San Jose is on the road to preserving pedestrian-only access indefinitely on San Pedro Street—but it will take years and millions of dollars in long-term infrastructure improvements to make it possible.
The San Jose City Council unanimously voted Tuesday to give initial approval for plans to repave the street as a sidewalk and reroute the parking garage exit to another street, among other beautification measures. San Jose officials estimate the process will take at least two and a half years and cost approximately $9.5 million.
“It will certainly be worth it,” Randy Musterer, owner of local restaurant Sushi Confidential, told San José Spotlight. “The city is not pouring in about $10 million to create something that we haven’t tried yet.
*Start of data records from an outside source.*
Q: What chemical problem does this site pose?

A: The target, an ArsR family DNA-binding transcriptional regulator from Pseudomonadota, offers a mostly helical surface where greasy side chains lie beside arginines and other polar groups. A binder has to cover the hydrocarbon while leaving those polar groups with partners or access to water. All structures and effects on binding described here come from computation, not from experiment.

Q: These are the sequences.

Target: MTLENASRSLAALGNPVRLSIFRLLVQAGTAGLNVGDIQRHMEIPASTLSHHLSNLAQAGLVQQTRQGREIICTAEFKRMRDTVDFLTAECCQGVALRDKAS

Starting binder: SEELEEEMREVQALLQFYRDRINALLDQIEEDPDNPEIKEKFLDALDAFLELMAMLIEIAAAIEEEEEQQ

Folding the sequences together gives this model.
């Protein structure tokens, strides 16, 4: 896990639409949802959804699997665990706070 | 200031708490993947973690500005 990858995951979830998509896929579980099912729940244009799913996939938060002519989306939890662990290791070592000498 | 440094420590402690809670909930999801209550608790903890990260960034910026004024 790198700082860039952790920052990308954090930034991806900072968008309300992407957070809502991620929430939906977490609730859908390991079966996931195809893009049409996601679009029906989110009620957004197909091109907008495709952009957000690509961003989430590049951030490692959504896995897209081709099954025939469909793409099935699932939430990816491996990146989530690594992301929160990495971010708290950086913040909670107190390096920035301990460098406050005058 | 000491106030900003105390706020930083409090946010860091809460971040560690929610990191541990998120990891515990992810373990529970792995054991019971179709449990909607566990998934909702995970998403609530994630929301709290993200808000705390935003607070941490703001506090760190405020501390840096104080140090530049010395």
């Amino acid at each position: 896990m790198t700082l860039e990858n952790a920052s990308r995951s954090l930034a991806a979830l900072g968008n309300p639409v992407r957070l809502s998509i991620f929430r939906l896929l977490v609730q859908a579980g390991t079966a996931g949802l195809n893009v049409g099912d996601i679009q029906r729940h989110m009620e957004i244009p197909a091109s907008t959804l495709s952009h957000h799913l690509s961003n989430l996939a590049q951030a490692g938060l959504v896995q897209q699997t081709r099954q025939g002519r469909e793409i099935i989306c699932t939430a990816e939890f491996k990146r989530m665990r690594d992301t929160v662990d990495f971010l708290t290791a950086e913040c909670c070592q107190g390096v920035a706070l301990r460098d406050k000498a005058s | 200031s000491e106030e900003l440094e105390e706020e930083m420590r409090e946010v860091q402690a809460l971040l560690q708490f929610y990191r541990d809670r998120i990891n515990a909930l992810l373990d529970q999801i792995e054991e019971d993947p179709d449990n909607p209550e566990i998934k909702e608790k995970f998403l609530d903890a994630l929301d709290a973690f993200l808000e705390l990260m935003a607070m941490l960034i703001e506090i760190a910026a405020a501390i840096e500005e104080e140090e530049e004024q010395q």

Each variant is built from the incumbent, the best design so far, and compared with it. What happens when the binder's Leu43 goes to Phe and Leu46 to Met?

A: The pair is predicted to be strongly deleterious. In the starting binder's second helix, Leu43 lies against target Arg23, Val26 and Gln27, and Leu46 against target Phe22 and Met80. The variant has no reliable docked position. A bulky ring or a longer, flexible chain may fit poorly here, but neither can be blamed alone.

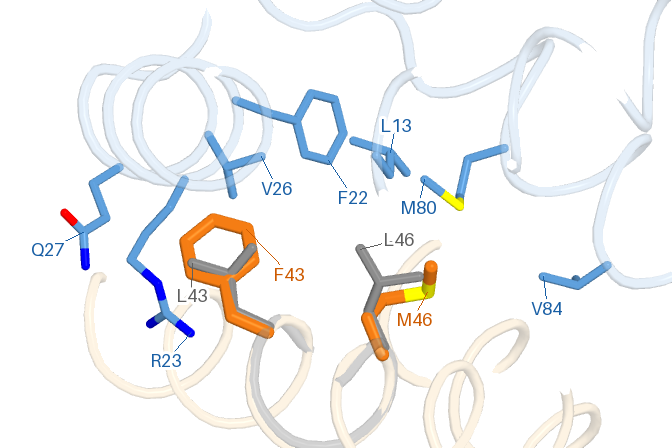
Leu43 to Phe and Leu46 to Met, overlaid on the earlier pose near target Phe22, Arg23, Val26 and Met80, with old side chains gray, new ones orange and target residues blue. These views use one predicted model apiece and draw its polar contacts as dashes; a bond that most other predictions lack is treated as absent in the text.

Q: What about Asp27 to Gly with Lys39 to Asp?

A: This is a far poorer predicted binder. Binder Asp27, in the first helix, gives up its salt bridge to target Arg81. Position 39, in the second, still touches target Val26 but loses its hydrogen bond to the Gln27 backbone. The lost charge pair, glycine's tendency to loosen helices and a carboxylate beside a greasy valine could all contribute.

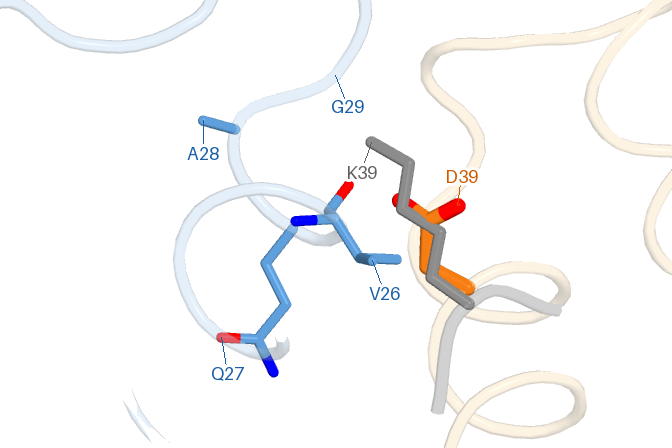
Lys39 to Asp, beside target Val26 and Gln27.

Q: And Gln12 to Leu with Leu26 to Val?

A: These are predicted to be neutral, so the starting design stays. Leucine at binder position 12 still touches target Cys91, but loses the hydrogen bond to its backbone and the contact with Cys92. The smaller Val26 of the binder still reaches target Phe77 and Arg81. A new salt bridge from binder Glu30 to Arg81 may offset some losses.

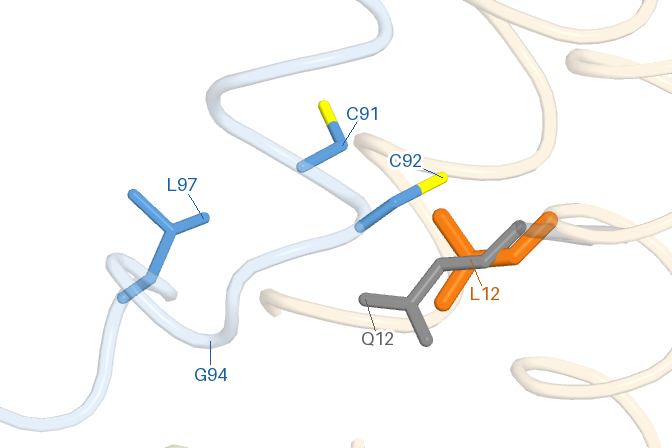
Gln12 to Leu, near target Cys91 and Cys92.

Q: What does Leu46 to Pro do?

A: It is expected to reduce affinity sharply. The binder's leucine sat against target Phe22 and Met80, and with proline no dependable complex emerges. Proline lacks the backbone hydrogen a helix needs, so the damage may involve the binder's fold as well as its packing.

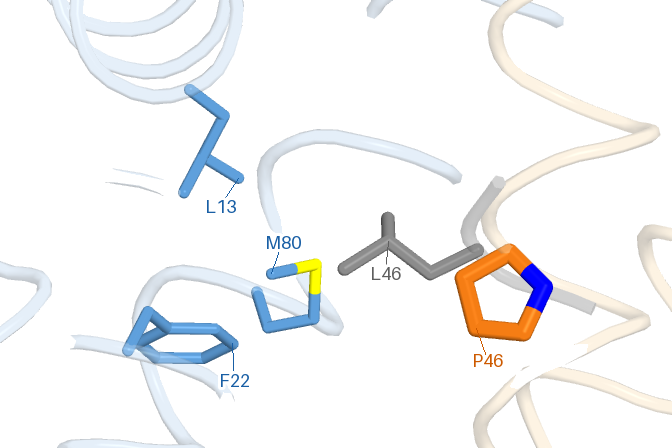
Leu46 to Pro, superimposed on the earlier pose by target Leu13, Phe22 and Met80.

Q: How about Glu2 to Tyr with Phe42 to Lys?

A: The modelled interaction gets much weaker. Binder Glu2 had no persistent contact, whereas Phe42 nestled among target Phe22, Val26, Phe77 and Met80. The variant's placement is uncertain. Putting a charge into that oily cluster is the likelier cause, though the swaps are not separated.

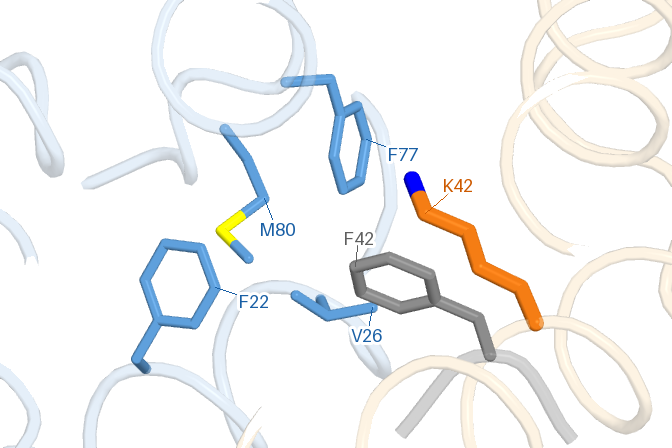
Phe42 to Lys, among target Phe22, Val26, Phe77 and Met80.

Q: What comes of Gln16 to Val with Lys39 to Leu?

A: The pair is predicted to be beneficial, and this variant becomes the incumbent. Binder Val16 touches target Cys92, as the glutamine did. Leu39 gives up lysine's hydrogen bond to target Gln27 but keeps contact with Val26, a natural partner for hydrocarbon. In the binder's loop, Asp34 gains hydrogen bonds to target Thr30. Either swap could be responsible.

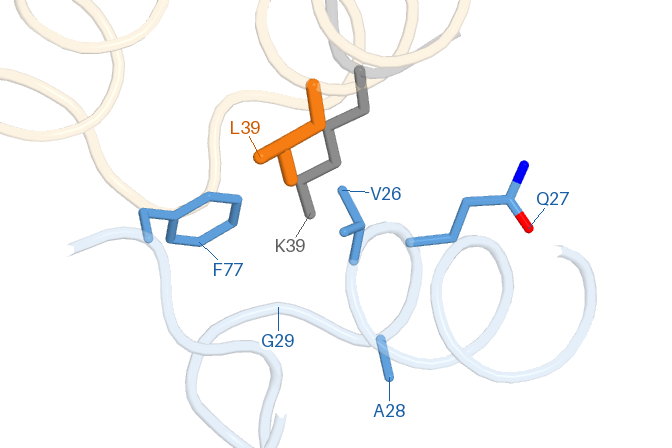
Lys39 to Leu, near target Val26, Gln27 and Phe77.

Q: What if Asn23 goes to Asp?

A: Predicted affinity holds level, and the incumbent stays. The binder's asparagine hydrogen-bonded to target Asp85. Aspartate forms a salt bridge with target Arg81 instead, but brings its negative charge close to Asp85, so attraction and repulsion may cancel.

We know this area is going to thrive.”
Last June, San Jose officials voted on a trial period of closing San Pedro Street to cars everyday so restaurants and bars could continue operating outdoors, like they did during the pandemic. While the closure was positive for owners of local eateries in the area, it revealed other aspects that needed upgrading as well. The city is now redesigning the area so it adheres to fire and life safety requirements and also makes it accessible for food delivery and garbage pick up, along with other crucial city services.
The proposed design includes a pedestrian walkway with an emergency vehicle access lane down the center of San Pedro Street. It also recommends moving fire hydrants to more accessible locations, as well as replacing the existing curbs and road surface with a more pedestrian-friendly layout. The suggested reconfigurations would give each business about 10-12 feet, according to city documents.
The parking garage on Market and San Pedro streets will also be reconfigured to eliminate car access on the San Pedro side.
Councilmembers Omar Torres, Dev Davis and Bien Doan, along with Mayor Matt Mahan and Vice Mayor Rosemary Kamei, support the redesign. But they want the city to explore a phased construction approach so businesses aren’t as affected by the project.
“(I want to make sure) there’s nothing that our small businesses along that corridor would like to do that will be blocked on us going through this process,” Mahan said at the meeting. “This is one of the most successful things we have seen come out of the pandemic… this space in particular has just been so vibrant and beloved by residents.”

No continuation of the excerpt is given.